Resolusi 134-9 yang disahkan pada Jumat itu menyerukan agar pemerintah Myanmar mengambil langkah-langkah mendesak untuk mencegah pelanggaran hak asasi manusia terus terjadi.
Termasuk penyiksaan, pemerkosaan dan penangkapan sewenang-wenang terhadap minoritas di wilayah tersebut, terutama Muslim Rohingya.
Resolusi Majelis Umum tidak mengikat secara hukum, tetapi mencerminkan pandangannya tentang pelanggaran hak asasi manusia Myanmar.
Secara terpisah, pekan lalu kantor Penuntutan Pengadilan Kriminal Internasional di Den Haag mengumumkan bahwa penyelidikan awal yang dimulai tahun lalu soal kejahatan terhadap kemanusiaan yang dilakukan Myanmar rampung sebelum penyelidikan yang lebih lengkap.
Rohingya teraniaya
Rohingya, yang digambarkan oleh PBB sebagai kelompok yang paling teraniaya di dunia, menghadapi ketakutan yang terus meningkat sejak puluhan orang terbunuh dalam kekerasan komunal pada 2012.
Menurut Amnesty International, lebih dari 750.000 pengungsi Rohingya, sebagian besar perempuan dan anak-anak, melarikan diri dari Myanmar dan menyeberang ke Bangladesh.

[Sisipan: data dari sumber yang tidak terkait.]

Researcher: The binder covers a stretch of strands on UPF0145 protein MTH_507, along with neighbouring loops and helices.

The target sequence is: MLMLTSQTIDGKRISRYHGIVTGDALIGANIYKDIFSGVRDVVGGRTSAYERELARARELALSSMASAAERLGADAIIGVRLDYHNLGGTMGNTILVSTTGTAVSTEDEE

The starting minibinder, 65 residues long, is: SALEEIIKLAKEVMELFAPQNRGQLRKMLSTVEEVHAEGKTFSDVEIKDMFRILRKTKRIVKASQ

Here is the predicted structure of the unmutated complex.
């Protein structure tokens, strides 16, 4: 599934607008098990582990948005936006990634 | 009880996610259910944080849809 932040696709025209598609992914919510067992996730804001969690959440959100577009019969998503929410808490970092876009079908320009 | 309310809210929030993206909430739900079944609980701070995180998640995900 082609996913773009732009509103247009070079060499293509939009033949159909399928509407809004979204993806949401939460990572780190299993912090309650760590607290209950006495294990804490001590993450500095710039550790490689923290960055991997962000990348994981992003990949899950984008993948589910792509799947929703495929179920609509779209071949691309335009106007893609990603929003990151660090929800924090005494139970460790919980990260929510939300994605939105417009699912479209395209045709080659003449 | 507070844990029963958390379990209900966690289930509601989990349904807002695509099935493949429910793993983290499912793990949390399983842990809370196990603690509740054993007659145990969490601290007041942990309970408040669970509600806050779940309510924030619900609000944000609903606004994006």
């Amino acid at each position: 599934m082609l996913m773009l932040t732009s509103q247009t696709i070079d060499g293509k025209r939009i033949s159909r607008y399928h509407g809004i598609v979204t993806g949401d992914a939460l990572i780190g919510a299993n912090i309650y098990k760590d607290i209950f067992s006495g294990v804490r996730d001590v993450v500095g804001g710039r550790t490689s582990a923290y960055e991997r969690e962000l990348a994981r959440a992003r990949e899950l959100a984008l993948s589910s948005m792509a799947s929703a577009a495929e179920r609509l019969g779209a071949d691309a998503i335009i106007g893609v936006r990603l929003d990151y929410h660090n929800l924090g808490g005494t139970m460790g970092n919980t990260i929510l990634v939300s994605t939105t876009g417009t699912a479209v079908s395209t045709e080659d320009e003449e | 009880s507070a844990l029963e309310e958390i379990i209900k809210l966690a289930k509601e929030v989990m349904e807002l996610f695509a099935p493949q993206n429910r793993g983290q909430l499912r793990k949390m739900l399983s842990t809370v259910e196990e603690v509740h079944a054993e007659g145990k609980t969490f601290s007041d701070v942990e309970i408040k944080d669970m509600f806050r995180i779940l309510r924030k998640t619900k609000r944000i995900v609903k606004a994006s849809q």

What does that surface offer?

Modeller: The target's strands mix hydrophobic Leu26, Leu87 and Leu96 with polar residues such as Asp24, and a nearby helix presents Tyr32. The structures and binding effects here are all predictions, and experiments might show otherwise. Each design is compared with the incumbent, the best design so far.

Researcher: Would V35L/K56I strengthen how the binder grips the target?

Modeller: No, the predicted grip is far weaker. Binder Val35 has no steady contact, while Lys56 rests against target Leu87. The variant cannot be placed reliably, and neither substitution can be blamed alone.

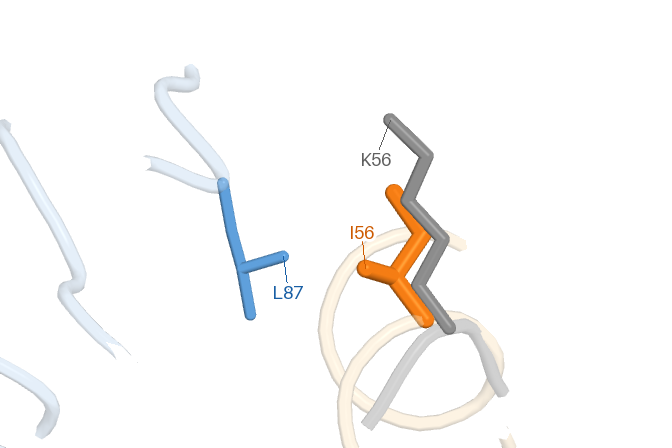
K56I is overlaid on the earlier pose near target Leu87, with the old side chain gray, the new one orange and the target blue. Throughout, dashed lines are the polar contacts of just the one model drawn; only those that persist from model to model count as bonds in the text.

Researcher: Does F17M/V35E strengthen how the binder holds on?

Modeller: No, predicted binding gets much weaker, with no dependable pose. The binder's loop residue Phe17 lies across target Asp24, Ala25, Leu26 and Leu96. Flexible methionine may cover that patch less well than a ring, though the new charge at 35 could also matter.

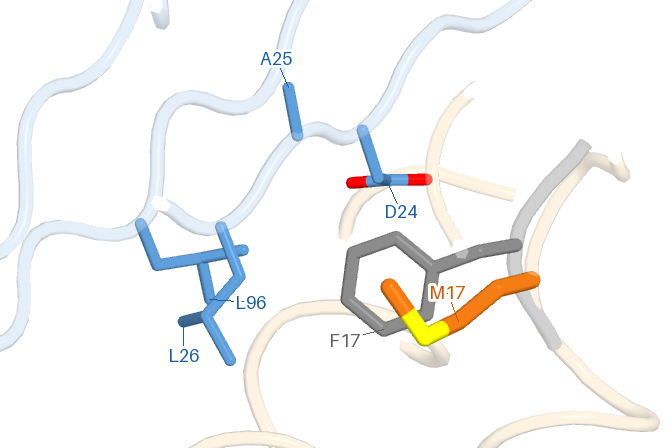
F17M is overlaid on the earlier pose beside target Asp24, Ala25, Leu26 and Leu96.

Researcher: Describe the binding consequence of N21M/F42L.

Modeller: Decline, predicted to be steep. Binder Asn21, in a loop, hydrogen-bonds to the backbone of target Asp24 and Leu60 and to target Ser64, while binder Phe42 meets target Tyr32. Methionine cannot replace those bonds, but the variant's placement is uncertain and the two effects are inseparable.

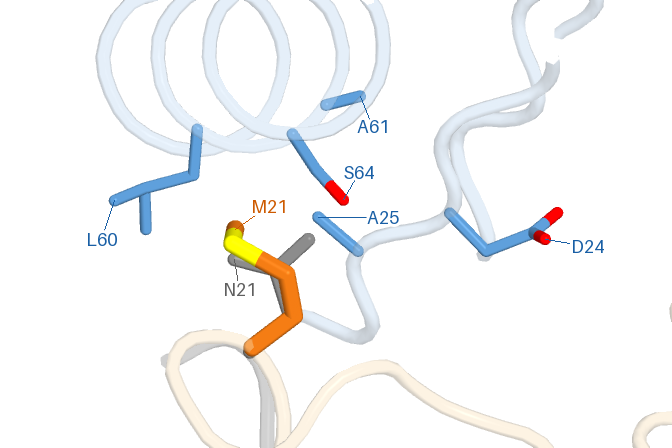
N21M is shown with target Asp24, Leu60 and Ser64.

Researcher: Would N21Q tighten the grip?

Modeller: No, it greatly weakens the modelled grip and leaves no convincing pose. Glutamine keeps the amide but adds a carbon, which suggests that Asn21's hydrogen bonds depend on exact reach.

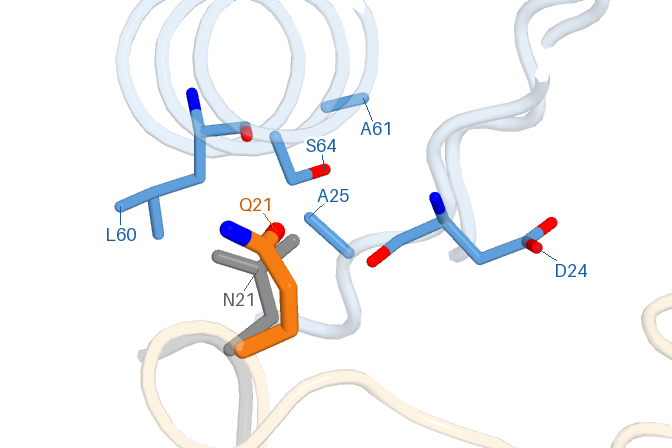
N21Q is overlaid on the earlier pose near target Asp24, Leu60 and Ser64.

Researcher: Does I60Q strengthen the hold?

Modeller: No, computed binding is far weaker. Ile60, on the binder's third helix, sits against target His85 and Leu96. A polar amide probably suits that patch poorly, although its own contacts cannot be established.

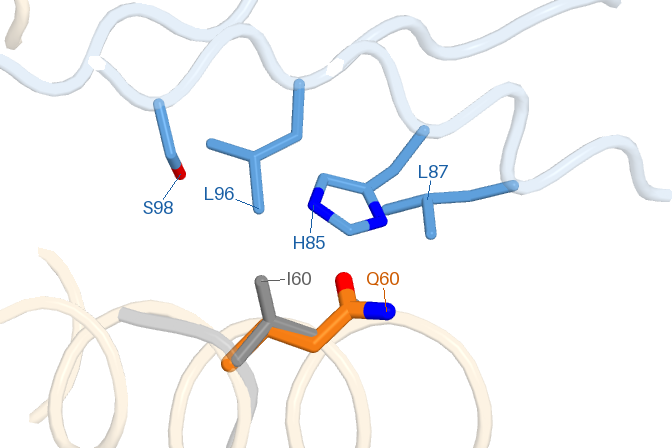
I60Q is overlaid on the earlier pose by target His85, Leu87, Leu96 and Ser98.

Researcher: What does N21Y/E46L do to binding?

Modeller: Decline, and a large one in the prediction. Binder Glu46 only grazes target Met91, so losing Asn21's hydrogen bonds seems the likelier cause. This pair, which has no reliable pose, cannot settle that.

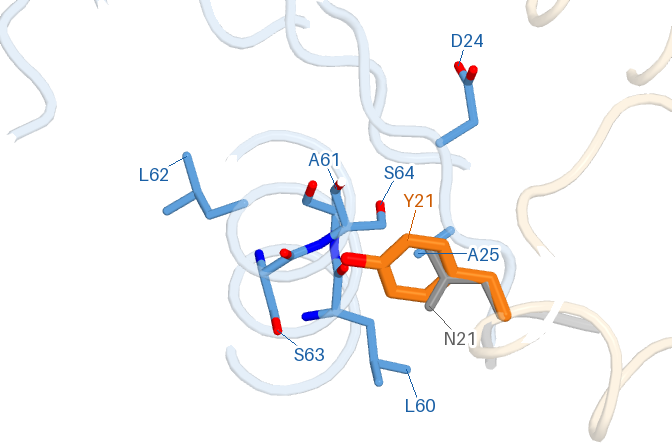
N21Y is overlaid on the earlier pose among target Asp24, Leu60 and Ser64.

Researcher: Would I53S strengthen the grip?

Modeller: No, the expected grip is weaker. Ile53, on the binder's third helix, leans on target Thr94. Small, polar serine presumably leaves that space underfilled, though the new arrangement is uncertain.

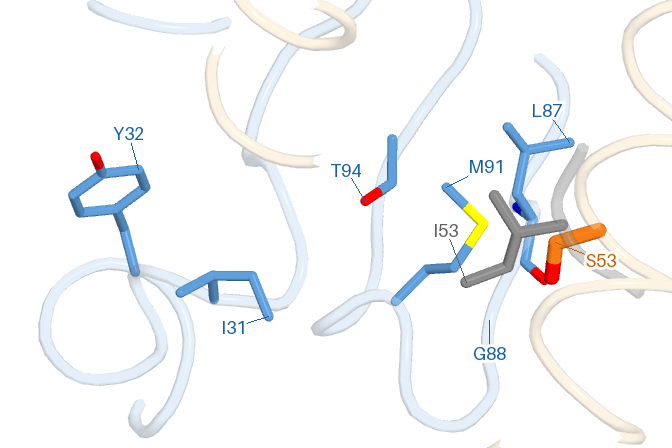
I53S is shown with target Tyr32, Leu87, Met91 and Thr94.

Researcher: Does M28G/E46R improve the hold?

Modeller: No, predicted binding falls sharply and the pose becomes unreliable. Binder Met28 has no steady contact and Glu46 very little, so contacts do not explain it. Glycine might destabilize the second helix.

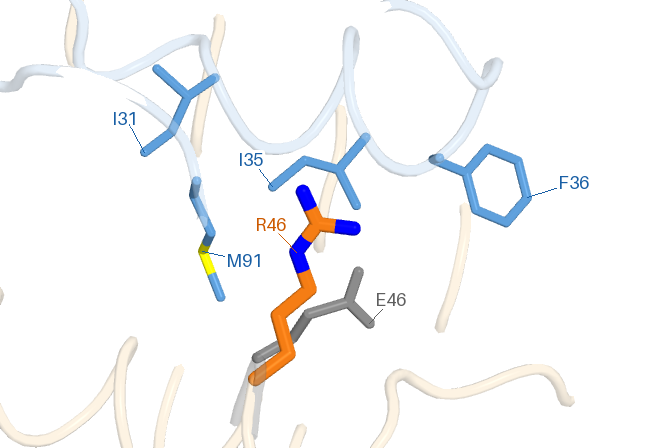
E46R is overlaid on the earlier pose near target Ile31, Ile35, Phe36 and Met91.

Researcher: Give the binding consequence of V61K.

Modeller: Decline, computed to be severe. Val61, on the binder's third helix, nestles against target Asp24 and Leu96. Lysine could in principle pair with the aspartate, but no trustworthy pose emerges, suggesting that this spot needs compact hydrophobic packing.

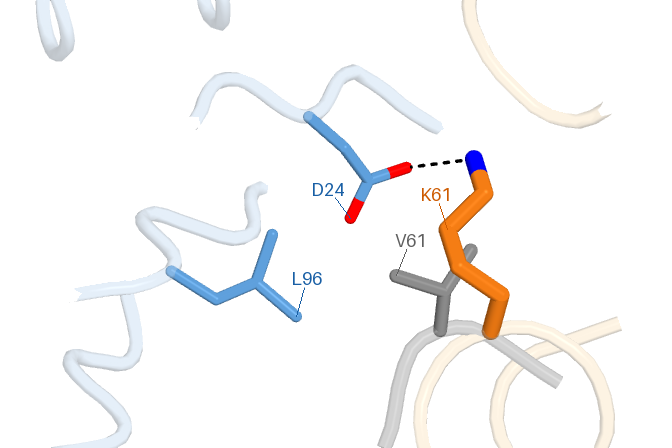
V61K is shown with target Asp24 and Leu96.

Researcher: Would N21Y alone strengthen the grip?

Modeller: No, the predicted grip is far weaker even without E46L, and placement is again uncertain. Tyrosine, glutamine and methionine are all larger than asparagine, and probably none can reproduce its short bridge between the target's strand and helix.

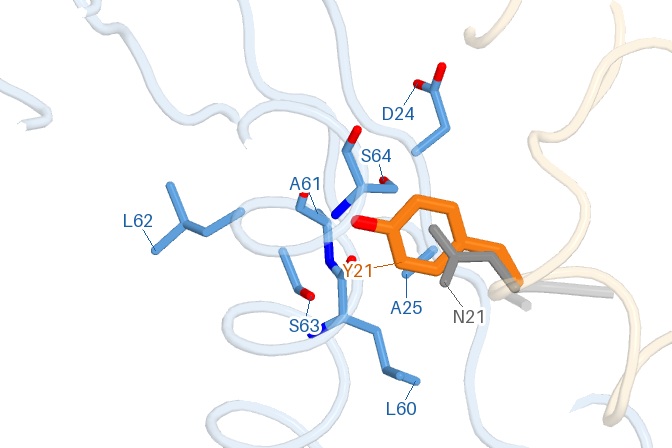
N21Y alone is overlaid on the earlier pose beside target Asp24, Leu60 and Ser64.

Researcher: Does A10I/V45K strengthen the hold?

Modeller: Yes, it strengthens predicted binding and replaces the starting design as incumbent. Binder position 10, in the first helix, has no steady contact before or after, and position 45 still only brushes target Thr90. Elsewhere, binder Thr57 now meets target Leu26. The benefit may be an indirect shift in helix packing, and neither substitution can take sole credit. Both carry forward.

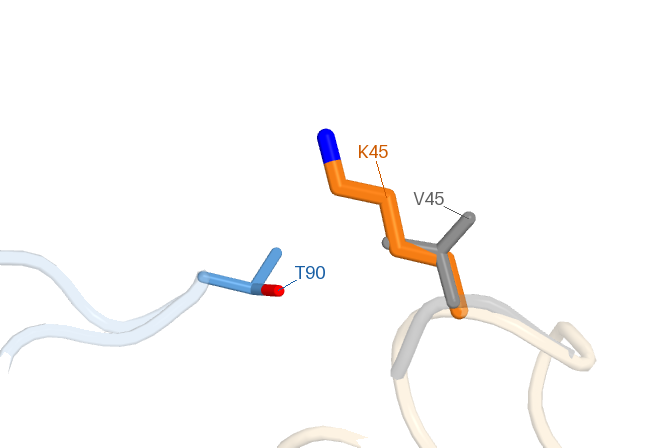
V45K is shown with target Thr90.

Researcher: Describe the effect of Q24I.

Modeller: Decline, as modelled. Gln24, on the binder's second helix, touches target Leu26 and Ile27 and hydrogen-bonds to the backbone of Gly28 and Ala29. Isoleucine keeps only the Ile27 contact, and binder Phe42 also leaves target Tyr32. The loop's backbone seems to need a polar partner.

Mereka melakukan itu setelah pasukan Myanmar menumpas komunitas Muslim minoritas pada Agustus 2017.
Sejak 25 Agustus 2017, lebih dari 24.000 Muslim Rohingya tewas dibunuh pasukan negara Myanmar, menurut laporan Ontario International Development Agency (OIDA).
Lebih dari 34.000 Rohingya juga dilemparkan ke dalam api, sementara lebih dari 114.000 lainnya dipukuli, kata laporan OIDA, berjudul “Migrasi Paksa Rohingya: Pengalaman yang Tak Terungkap”.